Laurent Ottavi (Élucid) : L’Union européenne est surnommée « la bulle ». Et vous écrivez dans votre livre que les murs de l’Union européenne « sont imprégnés de l’idéologie néolibérale ». Les deux idées sont-elles liées ?

Leïla Chaibi : La France Insoumise, dont je porte les couleurs, considère que l’Union européenne, sur laquelle je n’avais pas spécialement de connaissance quand j’étais élue (car je venais du milieu militant), est une machine à produire du néolibéralisme. J’ai constaté cependant en arrivant au Parlement que cette idéologie a aussi des causes matérielles. L’essentiel du travail du Parlement européen se fait à Bruxelles, dans le quartier construit ex nihilo où se trouvent ainsi implantés le Conseil, la Commission et les lobbies qui gravitent autour.

Il est difficile, dans ces conditions, de prendre des décisions favorables aux travailleurs puisque les députés ne les voient jamais. Les représentants des lobbies, par contre, sont présents 100 % du temps et ils maîtrisent parfaitement le fonctionnement de l’Union européenne. Dès lors, le député européen n’est pas confronté comme le député de l’Assemblée nationale à la possibilité de se faire interpeller chaque semaine par des citoyens au marché ou dans sa permanence. Il n’est pas « à portée de baffe » comme on dit. Il se déconnecte vite des réalités.

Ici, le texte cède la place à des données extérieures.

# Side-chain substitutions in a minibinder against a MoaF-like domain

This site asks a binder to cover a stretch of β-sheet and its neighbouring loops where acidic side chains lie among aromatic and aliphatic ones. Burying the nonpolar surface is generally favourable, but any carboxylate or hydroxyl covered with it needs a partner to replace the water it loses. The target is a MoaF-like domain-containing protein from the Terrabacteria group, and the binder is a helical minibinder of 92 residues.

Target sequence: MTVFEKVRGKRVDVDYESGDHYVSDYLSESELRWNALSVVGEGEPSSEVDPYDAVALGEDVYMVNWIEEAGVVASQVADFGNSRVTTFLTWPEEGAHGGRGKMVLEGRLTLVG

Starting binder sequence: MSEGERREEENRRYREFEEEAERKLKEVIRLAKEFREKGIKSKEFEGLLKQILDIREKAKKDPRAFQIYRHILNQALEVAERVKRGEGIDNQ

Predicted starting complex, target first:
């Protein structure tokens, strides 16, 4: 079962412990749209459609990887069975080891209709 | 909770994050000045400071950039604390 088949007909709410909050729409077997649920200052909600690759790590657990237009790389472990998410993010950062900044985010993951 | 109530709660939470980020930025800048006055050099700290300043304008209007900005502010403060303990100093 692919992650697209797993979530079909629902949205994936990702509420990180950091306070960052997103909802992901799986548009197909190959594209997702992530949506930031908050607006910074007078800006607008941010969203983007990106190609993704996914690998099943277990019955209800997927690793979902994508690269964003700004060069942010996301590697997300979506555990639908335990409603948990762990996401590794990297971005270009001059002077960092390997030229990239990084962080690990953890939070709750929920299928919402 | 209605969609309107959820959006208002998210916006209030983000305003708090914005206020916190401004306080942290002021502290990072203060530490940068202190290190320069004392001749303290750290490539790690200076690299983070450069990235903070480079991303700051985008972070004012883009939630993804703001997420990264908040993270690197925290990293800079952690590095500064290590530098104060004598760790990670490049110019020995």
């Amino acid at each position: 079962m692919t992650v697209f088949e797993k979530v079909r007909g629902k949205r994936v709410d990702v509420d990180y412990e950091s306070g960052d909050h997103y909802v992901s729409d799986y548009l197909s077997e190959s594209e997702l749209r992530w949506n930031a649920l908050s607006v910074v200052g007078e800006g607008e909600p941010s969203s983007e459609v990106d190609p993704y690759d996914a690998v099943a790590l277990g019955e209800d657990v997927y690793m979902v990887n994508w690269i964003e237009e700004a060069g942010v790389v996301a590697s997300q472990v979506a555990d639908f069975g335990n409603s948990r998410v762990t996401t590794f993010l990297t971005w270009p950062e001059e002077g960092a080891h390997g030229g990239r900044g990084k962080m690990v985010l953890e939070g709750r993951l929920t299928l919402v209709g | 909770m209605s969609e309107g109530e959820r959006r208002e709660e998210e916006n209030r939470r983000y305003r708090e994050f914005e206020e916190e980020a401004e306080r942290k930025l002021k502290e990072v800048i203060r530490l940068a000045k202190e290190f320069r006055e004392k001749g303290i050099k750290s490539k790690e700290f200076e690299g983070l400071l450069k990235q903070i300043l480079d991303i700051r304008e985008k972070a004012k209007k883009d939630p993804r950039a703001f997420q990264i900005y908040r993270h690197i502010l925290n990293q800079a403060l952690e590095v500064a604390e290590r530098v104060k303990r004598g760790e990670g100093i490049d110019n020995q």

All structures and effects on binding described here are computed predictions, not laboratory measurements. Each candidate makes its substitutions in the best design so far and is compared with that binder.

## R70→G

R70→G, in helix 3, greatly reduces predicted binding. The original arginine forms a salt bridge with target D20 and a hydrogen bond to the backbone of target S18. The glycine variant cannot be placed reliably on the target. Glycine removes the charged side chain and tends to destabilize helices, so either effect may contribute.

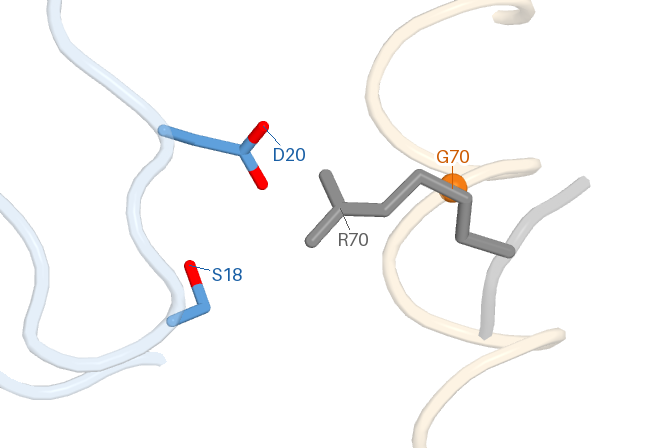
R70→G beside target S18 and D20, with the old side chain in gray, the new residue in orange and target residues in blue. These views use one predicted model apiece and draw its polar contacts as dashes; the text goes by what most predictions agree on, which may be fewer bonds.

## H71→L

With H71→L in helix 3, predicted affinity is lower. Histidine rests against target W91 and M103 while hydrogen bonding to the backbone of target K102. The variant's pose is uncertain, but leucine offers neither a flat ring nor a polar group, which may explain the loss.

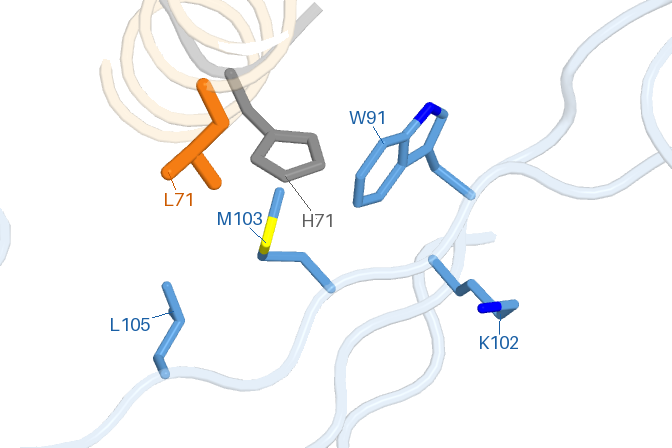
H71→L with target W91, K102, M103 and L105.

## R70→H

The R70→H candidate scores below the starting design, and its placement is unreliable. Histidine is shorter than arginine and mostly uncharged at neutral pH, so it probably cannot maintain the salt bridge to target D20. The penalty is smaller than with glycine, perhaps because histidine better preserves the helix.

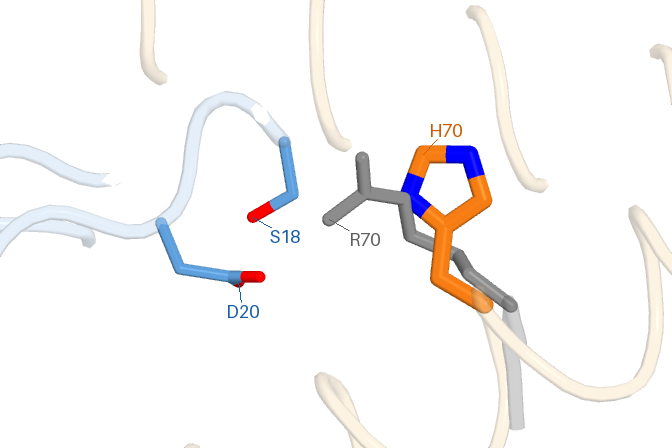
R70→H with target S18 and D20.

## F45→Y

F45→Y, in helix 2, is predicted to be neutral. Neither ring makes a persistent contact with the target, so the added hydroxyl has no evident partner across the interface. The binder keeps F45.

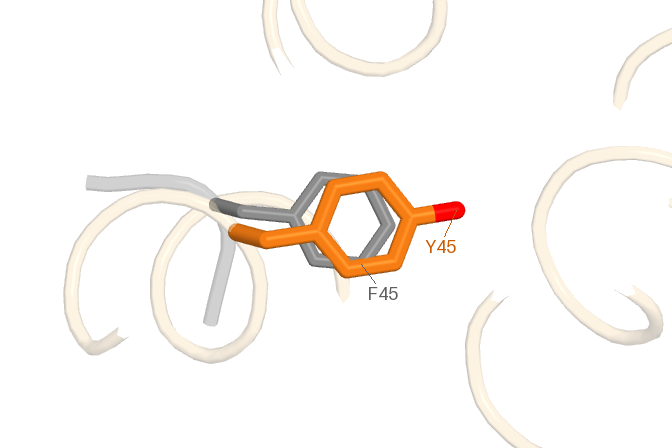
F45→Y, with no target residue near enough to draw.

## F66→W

S’ajoute à cela le fait que le Parlement européen a une culture de la coalition, contrairement à l’Assemblée nationale, car aucun groupe ne peut l’emporter seul. L’avantage de cette situation est de donner plus de marge de manœuvre aux petits groupes, ce qui a contribué à me faire gagner mon combat. Néanmoins, la culture de la coalition transforme vite une partie des députés en fonctionnaires dépolitisés, relayant des avis « techniques » et les propositions d’amendements rédigés par les lobbies.